Source material -
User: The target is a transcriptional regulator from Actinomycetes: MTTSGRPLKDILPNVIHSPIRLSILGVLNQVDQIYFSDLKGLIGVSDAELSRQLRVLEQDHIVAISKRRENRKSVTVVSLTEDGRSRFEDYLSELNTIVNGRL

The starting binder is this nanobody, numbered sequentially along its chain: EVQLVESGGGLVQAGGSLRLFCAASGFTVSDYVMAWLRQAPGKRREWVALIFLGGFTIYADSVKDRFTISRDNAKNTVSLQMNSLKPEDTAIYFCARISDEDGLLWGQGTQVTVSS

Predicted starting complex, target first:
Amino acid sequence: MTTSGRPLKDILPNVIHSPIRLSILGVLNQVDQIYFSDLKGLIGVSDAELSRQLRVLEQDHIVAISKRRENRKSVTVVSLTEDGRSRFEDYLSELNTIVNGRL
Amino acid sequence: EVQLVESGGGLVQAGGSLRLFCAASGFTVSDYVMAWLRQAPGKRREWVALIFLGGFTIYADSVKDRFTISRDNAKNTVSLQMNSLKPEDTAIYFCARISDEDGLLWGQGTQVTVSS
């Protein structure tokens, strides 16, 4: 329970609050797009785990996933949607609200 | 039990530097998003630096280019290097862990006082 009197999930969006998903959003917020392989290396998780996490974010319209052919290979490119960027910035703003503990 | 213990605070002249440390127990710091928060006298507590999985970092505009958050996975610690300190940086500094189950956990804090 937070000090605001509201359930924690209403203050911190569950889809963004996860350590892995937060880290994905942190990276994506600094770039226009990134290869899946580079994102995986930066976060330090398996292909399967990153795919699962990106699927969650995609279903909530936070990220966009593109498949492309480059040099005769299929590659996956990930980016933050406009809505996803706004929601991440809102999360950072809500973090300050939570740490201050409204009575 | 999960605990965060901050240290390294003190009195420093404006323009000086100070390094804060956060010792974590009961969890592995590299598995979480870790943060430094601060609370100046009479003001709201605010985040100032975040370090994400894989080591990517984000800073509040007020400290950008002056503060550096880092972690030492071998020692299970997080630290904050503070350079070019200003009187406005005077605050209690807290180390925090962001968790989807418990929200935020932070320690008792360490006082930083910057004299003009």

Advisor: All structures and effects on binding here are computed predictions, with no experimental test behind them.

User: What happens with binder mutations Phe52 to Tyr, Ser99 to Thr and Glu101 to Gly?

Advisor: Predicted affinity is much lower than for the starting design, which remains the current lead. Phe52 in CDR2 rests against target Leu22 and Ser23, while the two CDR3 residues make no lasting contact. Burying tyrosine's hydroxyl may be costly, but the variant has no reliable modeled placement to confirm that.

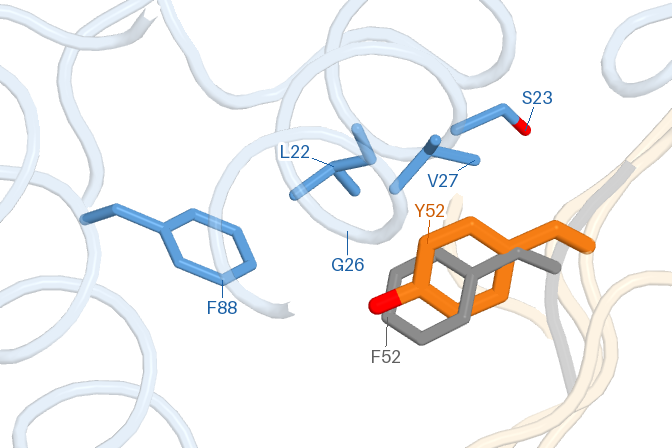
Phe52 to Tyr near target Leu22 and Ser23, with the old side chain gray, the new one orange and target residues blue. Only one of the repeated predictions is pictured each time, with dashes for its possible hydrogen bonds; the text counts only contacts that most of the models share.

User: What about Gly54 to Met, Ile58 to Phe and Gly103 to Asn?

...

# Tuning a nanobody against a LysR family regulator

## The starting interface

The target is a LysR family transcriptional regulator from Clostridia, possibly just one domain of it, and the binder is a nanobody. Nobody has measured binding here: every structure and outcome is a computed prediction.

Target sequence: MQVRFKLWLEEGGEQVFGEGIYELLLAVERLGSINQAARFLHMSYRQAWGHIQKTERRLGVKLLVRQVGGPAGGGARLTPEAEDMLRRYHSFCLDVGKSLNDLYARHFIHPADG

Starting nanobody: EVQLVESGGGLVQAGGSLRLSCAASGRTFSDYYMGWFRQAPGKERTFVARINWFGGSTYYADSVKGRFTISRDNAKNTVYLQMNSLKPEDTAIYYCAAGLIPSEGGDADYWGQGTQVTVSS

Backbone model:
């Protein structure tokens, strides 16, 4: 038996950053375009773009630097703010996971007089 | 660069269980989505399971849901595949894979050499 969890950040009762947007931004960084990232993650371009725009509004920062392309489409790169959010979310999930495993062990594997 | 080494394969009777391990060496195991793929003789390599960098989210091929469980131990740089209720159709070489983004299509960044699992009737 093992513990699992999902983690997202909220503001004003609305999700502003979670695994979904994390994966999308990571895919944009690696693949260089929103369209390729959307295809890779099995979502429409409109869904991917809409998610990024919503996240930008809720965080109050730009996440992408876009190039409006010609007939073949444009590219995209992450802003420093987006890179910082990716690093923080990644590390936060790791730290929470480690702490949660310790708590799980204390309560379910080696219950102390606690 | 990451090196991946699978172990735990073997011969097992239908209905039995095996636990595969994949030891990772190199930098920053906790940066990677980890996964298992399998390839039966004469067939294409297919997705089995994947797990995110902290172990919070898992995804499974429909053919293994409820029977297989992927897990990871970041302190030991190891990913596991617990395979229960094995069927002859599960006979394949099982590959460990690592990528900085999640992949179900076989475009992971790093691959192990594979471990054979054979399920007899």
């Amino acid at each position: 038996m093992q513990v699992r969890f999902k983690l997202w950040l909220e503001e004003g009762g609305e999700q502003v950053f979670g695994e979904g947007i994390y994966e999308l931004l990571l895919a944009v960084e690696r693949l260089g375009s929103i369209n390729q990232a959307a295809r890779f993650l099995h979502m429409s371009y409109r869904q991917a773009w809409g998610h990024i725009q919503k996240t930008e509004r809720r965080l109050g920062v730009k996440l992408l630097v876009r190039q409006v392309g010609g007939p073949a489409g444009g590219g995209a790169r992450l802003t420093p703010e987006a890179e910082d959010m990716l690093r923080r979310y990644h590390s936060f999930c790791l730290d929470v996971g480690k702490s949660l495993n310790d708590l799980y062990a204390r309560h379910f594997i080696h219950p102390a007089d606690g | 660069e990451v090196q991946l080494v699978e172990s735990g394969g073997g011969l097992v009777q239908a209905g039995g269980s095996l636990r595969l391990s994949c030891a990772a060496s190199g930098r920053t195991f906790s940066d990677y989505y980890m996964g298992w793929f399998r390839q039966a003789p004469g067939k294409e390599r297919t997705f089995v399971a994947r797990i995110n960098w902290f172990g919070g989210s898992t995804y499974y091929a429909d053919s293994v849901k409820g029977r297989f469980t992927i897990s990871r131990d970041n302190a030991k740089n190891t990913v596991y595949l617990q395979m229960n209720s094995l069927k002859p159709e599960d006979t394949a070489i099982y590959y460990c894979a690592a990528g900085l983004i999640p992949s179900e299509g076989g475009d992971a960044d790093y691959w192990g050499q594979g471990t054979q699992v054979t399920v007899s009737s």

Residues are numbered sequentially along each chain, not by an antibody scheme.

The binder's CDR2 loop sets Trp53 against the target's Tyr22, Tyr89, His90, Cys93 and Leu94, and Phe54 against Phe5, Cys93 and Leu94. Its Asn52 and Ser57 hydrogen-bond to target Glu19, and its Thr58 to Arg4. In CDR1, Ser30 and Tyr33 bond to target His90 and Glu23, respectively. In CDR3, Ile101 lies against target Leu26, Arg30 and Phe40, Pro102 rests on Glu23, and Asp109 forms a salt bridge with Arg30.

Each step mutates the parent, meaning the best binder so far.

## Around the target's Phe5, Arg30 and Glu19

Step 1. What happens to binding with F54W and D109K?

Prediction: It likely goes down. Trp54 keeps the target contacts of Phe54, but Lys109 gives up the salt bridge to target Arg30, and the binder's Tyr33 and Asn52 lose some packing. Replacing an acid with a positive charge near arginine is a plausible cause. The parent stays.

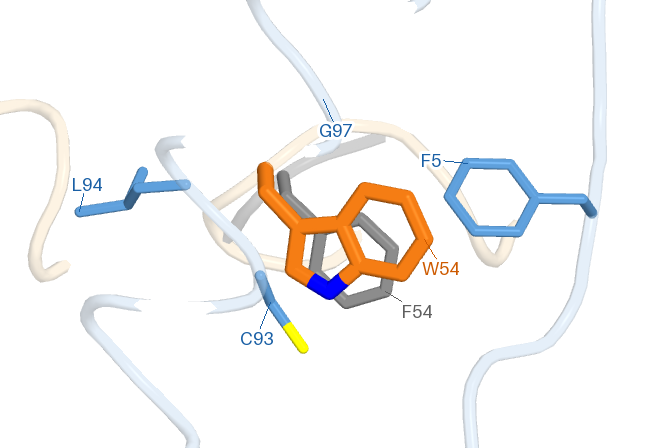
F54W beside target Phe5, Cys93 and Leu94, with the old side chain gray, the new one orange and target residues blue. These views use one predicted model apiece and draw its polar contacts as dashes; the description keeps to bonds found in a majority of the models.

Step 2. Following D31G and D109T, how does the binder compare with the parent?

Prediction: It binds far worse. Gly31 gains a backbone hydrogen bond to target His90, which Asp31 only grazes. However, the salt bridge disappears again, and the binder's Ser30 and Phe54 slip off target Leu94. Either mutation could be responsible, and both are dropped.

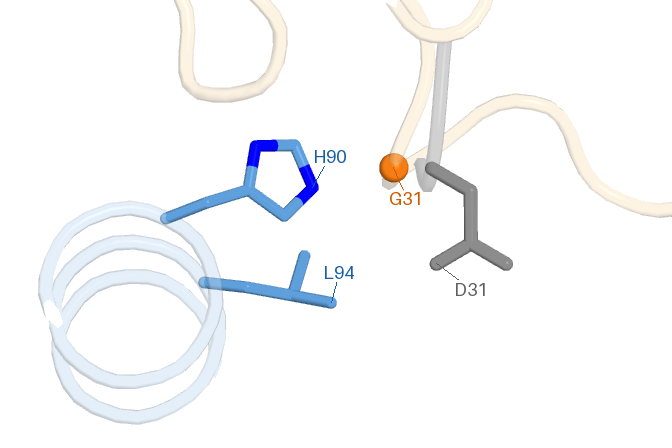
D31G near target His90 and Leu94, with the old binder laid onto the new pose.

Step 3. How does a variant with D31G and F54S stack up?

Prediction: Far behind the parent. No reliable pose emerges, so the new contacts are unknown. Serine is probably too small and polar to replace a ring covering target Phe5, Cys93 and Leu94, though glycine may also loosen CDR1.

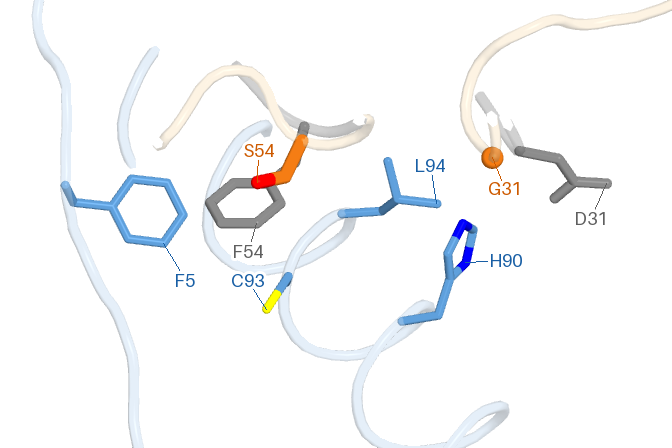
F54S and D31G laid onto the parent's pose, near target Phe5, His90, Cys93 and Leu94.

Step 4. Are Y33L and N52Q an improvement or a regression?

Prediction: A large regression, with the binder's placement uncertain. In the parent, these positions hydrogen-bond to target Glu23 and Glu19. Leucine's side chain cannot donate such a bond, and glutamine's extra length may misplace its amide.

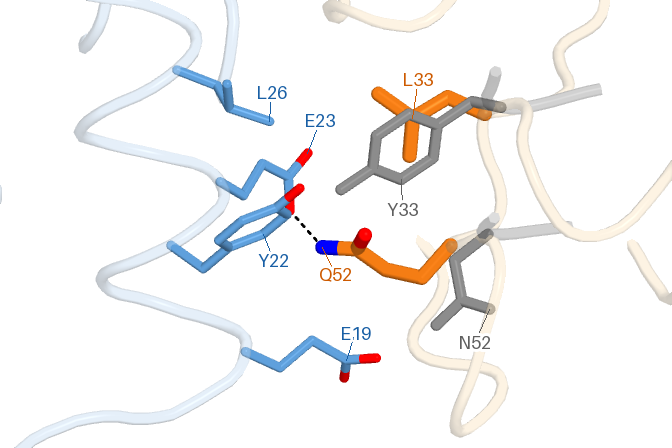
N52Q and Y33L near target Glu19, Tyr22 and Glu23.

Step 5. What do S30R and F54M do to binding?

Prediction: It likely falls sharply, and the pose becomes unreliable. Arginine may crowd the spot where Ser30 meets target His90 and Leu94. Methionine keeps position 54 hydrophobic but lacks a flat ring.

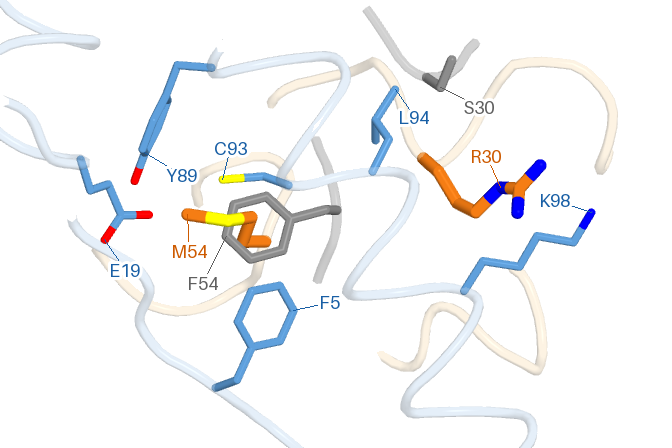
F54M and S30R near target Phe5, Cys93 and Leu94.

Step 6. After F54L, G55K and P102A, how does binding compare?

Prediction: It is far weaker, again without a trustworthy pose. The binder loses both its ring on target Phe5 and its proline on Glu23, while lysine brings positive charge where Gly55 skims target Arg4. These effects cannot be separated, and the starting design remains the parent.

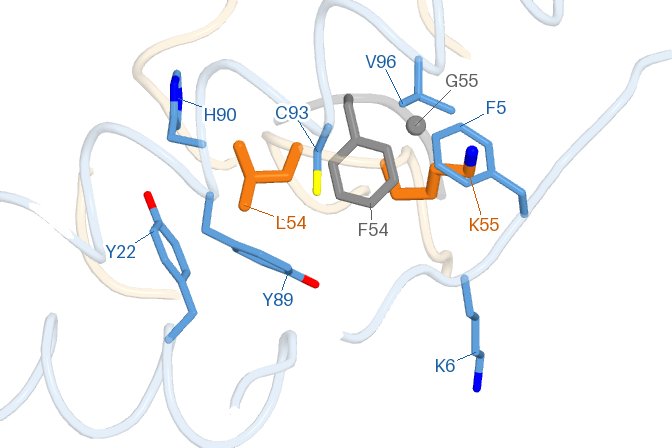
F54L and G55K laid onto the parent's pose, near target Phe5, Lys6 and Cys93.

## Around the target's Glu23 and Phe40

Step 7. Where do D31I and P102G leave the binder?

What you will do -
Considering only the material above, set down every line from the one with "## Around the target's Glu23 and Phe40" to the one with "Step 7. Where", inclusive, exactly as written.

Written response -
## Around the target's Glu23 and Phe40

Step 7. Where do D31I and P102G leave the binder?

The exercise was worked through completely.